Incredibly, this campaign started the same night, as the Facebook event page was started, about 5,000 members were invited to join, and boy did people join! We had tweets updating the #armeniangenocide page every minute or two on April 23rd, and by April 24th, we had tweets coming about every 7 seconds or so average!!!!! It was insane!
Our goal to trend the #armeniangenocide wasn’t perfectly met, however we did pull off to trend it in Los Angeles, with the tweet numbers reaching 6 digit numbers, we had ‘Armenian’ trending first, and ‘#armeniangenocide’ later on; the latter with the help of Kim Kardashian and the Armenian Youth Federation (AYF).

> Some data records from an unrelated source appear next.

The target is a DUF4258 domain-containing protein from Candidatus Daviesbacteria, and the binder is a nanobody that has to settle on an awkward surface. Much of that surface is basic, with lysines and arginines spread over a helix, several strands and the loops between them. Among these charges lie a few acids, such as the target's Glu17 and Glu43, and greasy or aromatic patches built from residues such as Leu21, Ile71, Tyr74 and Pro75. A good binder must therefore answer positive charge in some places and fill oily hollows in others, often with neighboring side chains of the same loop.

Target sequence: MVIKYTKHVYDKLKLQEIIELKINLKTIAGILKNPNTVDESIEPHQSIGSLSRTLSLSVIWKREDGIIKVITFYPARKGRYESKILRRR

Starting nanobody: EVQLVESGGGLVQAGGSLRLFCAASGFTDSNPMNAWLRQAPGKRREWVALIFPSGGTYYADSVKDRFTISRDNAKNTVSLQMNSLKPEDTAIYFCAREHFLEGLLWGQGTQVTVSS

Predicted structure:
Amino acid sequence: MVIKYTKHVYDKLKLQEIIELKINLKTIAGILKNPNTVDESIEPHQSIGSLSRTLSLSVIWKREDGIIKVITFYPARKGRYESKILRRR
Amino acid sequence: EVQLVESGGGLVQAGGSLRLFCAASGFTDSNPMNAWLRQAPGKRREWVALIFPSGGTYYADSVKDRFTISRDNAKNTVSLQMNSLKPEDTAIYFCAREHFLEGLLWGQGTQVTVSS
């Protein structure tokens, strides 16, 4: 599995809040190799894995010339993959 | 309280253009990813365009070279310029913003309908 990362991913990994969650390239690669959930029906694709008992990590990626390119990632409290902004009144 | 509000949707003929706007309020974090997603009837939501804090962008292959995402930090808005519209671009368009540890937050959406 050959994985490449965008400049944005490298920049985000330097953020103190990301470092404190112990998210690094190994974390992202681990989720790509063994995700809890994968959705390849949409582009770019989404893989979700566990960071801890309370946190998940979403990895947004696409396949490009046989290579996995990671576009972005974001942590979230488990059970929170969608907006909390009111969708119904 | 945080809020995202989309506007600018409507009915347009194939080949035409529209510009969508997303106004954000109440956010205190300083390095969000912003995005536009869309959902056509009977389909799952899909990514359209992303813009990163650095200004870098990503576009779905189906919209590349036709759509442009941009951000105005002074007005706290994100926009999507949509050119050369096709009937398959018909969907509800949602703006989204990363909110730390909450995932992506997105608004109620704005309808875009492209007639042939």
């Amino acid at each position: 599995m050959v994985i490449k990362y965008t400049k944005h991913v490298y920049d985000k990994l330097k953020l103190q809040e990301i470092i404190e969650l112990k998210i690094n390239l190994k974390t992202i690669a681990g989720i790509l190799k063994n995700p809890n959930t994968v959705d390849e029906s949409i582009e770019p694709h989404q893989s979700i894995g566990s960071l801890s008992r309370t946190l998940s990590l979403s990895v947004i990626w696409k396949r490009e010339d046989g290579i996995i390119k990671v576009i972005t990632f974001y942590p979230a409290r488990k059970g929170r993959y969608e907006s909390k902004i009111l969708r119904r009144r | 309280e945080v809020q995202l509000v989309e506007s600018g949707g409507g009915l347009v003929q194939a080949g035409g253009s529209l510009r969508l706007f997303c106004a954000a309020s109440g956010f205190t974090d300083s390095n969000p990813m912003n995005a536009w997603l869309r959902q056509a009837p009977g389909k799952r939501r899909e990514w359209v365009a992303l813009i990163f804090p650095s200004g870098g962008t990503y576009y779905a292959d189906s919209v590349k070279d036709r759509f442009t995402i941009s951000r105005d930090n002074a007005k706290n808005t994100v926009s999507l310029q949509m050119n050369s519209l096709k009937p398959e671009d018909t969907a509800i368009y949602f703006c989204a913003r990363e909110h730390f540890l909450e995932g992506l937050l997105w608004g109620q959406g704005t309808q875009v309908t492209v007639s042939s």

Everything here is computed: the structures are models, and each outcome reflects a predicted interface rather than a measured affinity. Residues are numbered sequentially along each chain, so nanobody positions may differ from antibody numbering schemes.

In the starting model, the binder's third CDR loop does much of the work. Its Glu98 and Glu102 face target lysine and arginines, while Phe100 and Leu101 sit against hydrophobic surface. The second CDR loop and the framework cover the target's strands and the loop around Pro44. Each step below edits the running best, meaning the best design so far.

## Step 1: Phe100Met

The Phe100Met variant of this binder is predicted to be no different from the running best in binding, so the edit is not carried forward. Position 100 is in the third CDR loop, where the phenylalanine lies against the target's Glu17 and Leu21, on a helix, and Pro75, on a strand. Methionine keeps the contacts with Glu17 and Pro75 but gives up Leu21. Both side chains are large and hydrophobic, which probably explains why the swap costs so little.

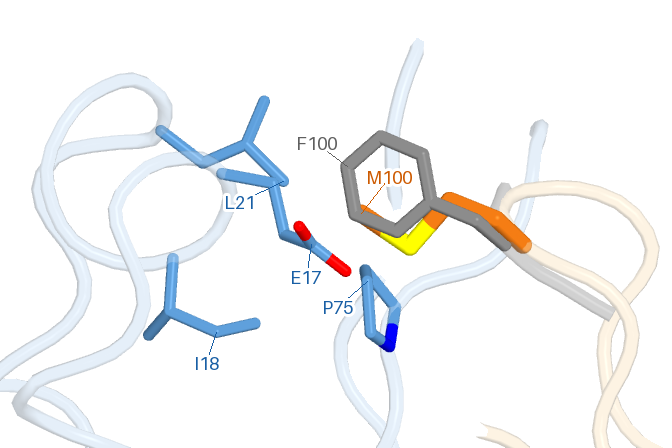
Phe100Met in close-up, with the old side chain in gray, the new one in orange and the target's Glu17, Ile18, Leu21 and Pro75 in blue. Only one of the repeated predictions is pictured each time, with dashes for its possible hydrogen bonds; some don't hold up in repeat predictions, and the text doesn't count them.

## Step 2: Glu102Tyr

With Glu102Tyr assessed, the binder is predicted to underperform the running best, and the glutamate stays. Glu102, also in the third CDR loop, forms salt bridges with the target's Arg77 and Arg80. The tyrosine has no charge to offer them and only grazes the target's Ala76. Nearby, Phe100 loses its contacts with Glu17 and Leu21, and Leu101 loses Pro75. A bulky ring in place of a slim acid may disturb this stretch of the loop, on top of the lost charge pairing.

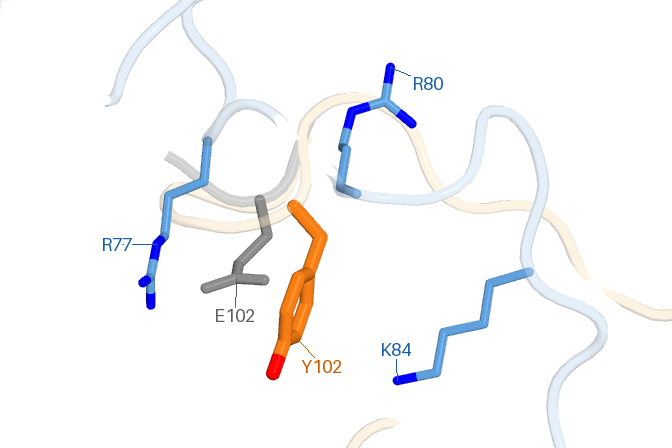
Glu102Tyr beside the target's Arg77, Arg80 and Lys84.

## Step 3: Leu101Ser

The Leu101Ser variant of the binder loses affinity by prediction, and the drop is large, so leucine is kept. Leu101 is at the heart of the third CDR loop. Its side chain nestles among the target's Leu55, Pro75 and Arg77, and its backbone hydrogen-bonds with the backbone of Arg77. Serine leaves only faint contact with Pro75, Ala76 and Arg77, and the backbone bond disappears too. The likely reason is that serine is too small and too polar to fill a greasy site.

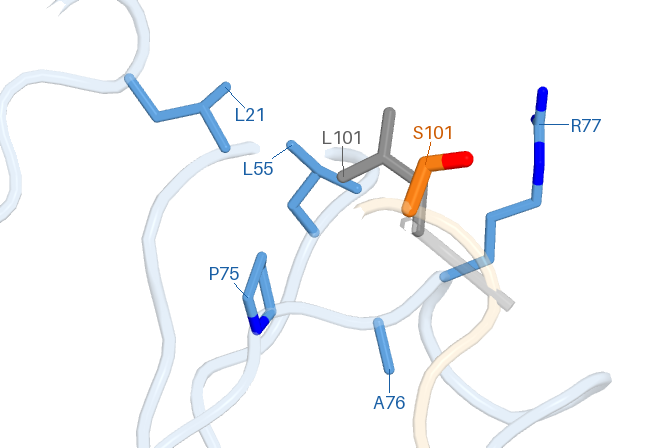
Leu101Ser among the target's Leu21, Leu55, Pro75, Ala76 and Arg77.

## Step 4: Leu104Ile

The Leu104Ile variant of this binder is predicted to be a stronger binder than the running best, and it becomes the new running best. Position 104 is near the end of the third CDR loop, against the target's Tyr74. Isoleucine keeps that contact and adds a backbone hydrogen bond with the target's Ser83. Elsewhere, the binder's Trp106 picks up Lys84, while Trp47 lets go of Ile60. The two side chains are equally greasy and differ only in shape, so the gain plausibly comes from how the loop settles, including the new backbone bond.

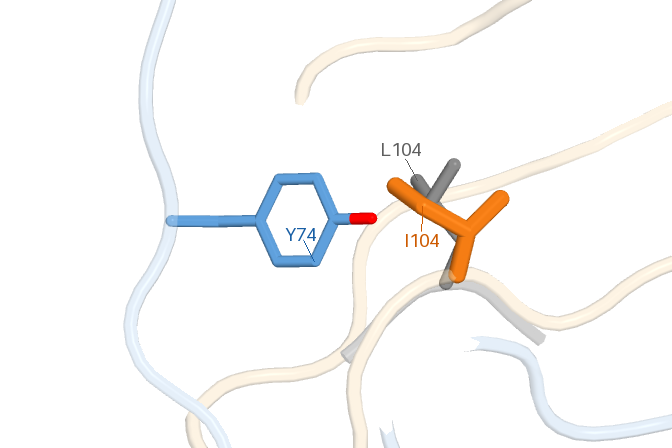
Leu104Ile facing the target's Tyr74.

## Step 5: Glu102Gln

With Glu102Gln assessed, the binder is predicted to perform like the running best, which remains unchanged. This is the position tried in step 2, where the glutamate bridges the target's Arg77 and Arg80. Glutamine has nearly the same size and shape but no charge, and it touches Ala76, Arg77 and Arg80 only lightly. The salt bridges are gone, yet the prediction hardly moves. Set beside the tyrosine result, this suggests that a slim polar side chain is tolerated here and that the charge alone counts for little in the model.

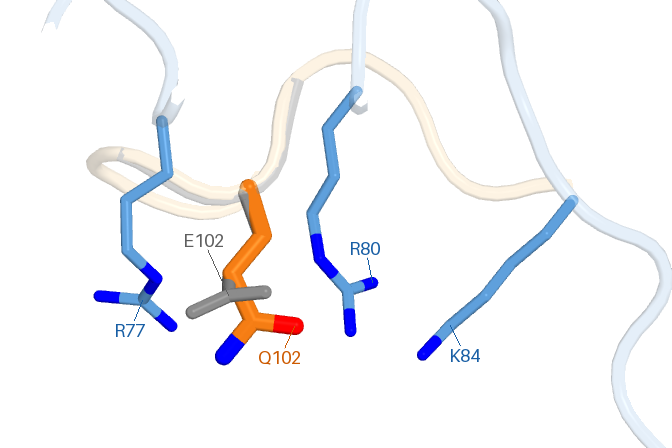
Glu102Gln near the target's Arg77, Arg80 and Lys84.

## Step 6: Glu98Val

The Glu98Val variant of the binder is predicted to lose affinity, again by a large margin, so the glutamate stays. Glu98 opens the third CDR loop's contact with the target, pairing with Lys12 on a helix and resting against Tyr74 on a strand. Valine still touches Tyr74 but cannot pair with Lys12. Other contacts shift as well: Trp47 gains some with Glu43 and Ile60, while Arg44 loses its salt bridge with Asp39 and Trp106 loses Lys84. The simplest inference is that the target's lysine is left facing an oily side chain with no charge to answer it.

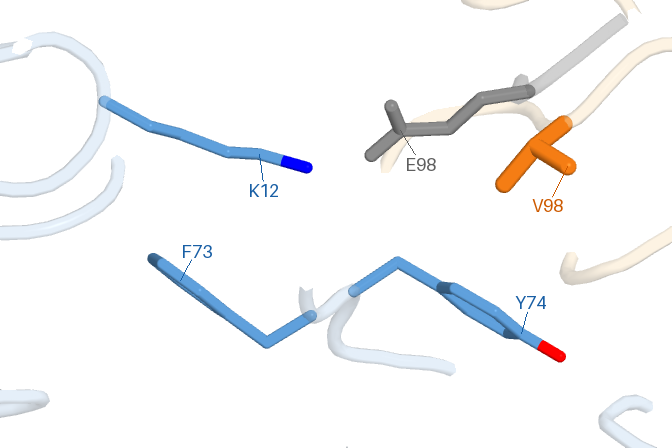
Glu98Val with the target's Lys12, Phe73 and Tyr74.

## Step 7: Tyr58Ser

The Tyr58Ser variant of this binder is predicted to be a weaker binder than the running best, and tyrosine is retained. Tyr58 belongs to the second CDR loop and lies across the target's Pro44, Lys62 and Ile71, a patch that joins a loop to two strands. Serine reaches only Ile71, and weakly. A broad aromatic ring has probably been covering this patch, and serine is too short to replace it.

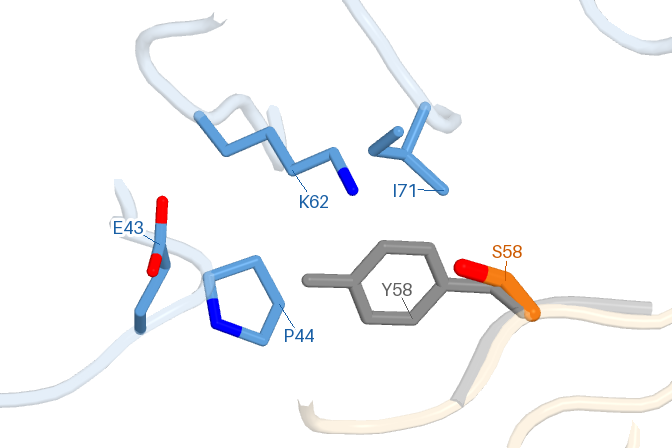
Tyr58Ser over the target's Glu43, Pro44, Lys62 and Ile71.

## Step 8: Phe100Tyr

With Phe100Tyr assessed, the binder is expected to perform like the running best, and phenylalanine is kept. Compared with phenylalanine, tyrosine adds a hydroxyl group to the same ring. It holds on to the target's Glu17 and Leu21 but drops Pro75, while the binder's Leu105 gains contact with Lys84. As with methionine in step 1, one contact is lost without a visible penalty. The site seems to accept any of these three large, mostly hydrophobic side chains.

What did Kim Kardashian do?
Well, Kim Kardashian actually wrote a very nice blog condemning the event and asking for it to be recognized, although still blogging to her millions of fans to call their state representatives and asking them to recognize the Armenian Genocide. That alone, in my book at least, is enough of teaching odars (Armenian for ‘foreigners’) about the Armenian Genocide! Since we’re survivors, we should teach! Soon enough, Kim Kardashian, with the help of the #armeniangenocide hashtag supporters who made sure they tweeted Kim as many times as they could, and once she was online she did post a tweet that got re-tweeted lord knows how many times and boom! WE WERE TRENDING AN HOUR LATER!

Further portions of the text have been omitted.